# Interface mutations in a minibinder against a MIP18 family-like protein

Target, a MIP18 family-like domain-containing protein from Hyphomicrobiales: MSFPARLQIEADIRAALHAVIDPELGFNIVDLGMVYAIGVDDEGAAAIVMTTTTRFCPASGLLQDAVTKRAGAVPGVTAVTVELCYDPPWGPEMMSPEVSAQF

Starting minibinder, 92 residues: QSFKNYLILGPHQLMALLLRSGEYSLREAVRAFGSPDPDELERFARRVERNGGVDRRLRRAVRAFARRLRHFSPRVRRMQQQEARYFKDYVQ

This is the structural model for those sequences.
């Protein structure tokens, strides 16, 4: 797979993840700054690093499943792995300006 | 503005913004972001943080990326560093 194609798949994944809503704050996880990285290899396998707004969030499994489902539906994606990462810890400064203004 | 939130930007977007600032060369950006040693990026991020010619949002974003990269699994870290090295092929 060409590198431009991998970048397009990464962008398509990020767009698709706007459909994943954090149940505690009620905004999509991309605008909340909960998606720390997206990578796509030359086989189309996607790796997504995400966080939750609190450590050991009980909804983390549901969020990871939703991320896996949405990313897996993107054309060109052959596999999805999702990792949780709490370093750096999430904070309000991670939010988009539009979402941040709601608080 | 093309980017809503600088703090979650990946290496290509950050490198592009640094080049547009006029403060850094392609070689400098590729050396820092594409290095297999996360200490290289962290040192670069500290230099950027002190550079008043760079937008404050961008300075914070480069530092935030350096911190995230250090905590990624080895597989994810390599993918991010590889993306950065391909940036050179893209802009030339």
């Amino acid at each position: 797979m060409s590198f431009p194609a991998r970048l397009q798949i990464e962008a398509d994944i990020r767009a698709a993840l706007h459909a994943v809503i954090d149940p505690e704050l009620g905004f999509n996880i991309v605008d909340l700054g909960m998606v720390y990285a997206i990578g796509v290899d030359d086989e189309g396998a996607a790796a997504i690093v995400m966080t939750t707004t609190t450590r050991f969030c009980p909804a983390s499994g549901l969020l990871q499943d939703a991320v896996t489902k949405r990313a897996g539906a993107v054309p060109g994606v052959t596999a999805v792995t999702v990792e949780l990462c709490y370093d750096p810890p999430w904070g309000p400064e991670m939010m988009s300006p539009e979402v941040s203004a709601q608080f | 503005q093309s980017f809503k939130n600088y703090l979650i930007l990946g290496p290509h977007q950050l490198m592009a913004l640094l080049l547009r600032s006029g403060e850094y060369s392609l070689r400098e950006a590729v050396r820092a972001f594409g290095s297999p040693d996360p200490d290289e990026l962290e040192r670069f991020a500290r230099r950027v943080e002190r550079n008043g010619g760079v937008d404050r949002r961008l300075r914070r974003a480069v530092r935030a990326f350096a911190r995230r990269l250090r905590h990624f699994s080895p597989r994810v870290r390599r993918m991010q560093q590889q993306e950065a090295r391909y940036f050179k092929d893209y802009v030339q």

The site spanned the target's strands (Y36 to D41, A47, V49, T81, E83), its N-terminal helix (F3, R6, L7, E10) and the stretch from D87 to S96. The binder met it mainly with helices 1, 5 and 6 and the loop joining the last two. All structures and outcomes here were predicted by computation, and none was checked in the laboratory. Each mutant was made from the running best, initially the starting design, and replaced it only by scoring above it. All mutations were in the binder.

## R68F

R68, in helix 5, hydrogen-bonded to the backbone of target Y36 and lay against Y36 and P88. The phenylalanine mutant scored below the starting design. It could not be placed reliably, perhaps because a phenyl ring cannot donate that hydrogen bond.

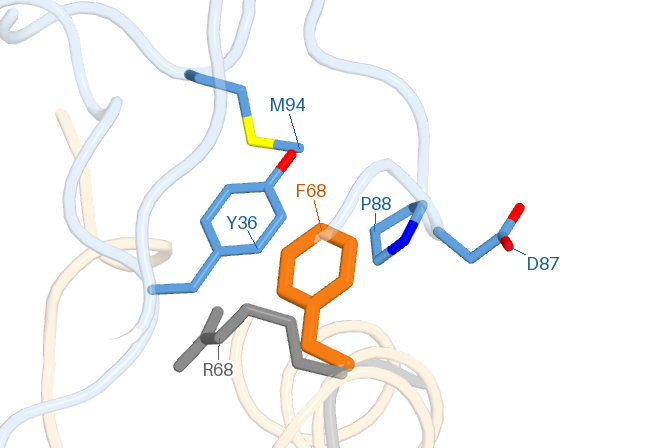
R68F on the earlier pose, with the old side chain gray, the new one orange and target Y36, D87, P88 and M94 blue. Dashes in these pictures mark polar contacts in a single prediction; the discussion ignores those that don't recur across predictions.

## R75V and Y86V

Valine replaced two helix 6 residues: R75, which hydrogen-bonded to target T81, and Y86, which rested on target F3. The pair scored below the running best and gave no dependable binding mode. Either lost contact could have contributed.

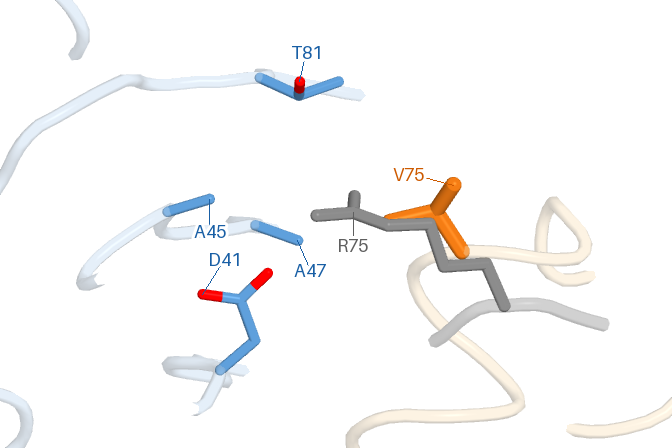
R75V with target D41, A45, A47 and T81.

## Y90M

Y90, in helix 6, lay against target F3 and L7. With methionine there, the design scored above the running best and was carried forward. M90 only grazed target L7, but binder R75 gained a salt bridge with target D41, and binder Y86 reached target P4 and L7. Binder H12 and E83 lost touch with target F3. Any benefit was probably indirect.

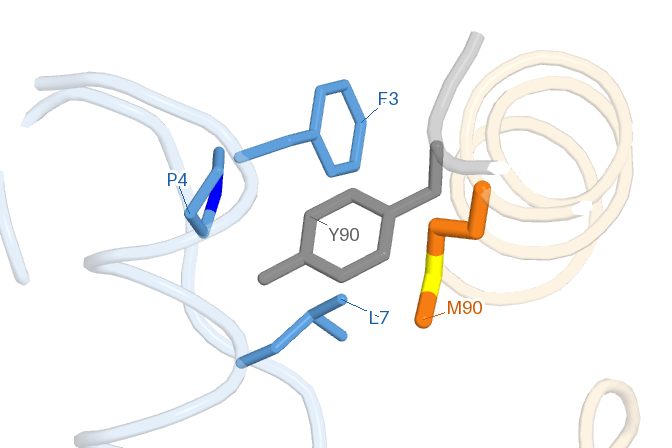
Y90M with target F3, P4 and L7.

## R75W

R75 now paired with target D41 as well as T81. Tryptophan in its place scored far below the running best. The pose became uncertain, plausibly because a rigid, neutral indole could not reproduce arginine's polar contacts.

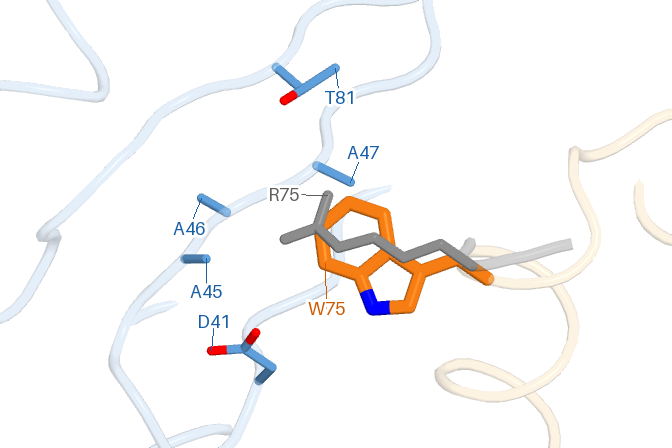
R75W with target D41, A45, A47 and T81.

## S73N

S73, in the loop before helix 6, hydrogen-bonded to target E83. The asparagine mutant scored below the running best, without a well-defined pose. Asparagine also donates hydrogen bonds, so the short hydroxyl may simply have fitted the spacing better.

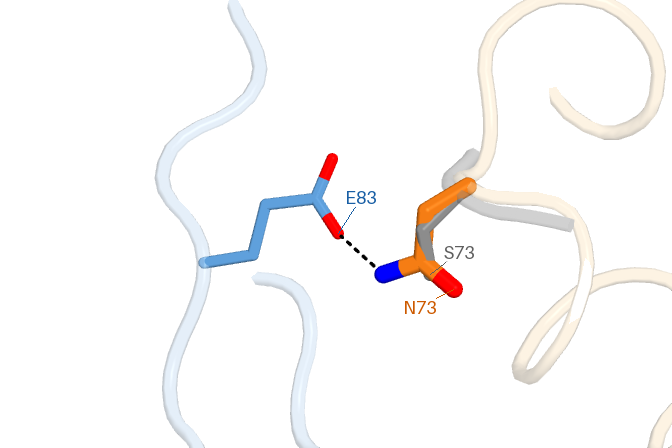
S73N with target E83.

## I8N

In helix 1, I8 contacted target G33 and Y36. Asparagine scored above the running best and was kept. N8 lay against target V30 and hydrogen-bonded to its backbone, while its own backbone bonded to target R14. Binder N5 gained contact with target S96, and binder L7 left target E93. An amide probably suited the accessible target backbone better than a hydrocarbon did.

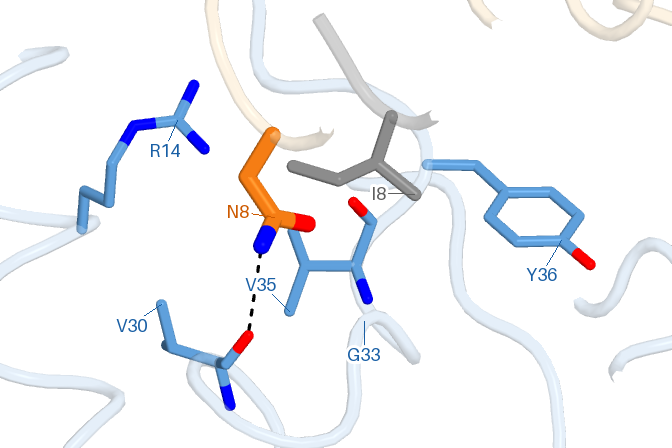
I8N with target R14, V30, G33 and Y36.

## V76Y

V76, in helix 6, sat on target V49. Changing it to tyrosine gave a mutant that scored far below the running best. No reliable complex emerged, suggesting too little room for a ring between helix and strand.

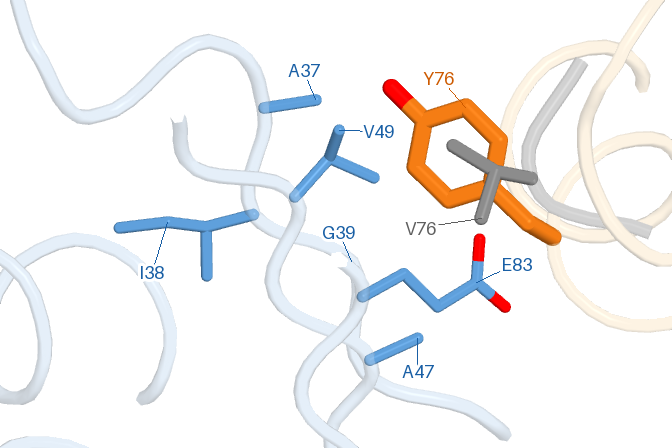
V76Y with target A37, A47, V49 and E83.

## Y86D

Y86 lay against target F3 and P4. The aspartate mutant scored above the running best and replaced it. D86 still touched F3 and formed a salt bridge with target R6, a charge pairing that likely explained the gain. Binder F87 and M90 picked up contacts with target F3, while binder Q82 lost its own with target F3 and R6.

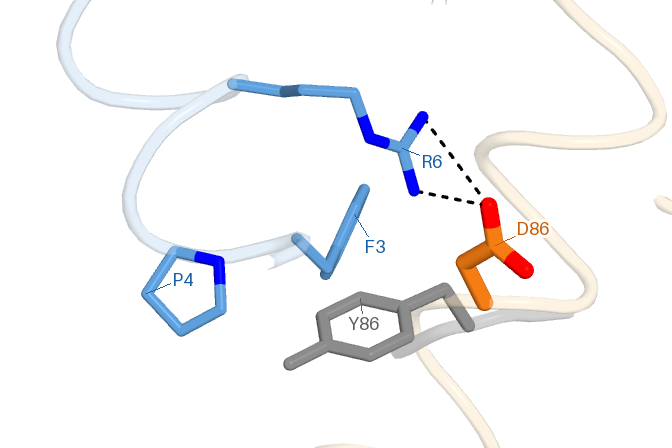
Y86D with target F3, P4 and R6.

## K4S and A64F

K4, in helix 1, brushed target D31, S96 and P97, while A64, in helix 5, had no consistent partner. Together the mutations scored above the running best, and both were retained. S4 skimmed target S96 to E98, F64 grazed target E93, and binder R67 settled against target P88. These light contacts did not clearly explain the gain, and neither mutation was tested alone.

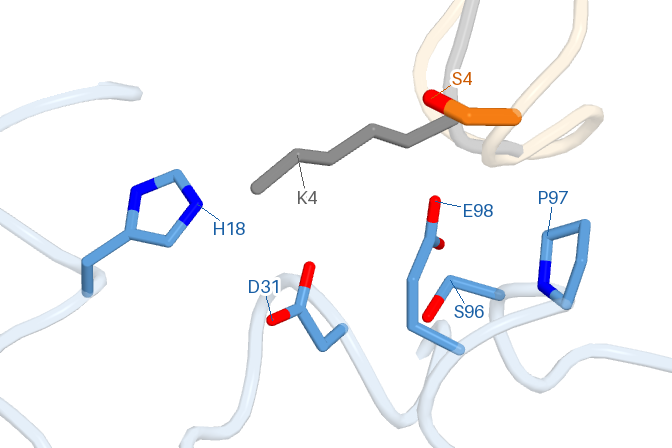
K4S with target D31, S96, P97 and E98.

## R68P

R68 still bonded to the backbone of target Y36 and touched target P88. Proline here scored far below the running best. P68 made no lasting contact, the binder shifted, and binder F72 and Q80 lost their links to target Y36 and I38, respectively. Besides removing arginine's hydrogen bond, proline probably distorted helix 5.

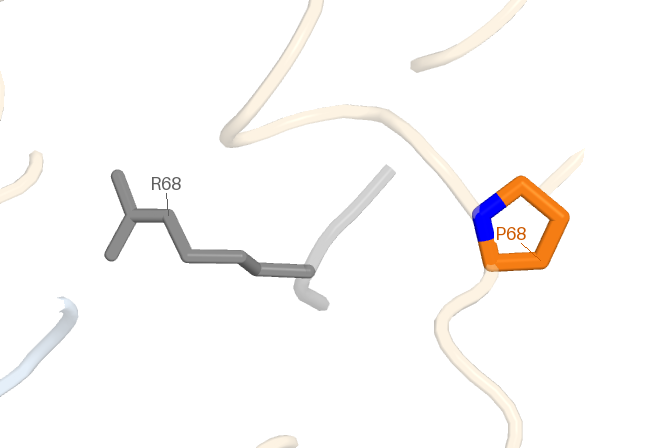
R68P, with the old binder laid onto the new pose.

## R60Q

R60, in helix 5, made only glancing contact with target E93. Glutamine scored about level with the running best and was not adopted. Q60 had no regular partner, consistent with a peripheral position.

#### [What the task requires]
Every line of the records in which the string "backbone" is found should be counted, and only the count returned.

#### [Exercise result]
3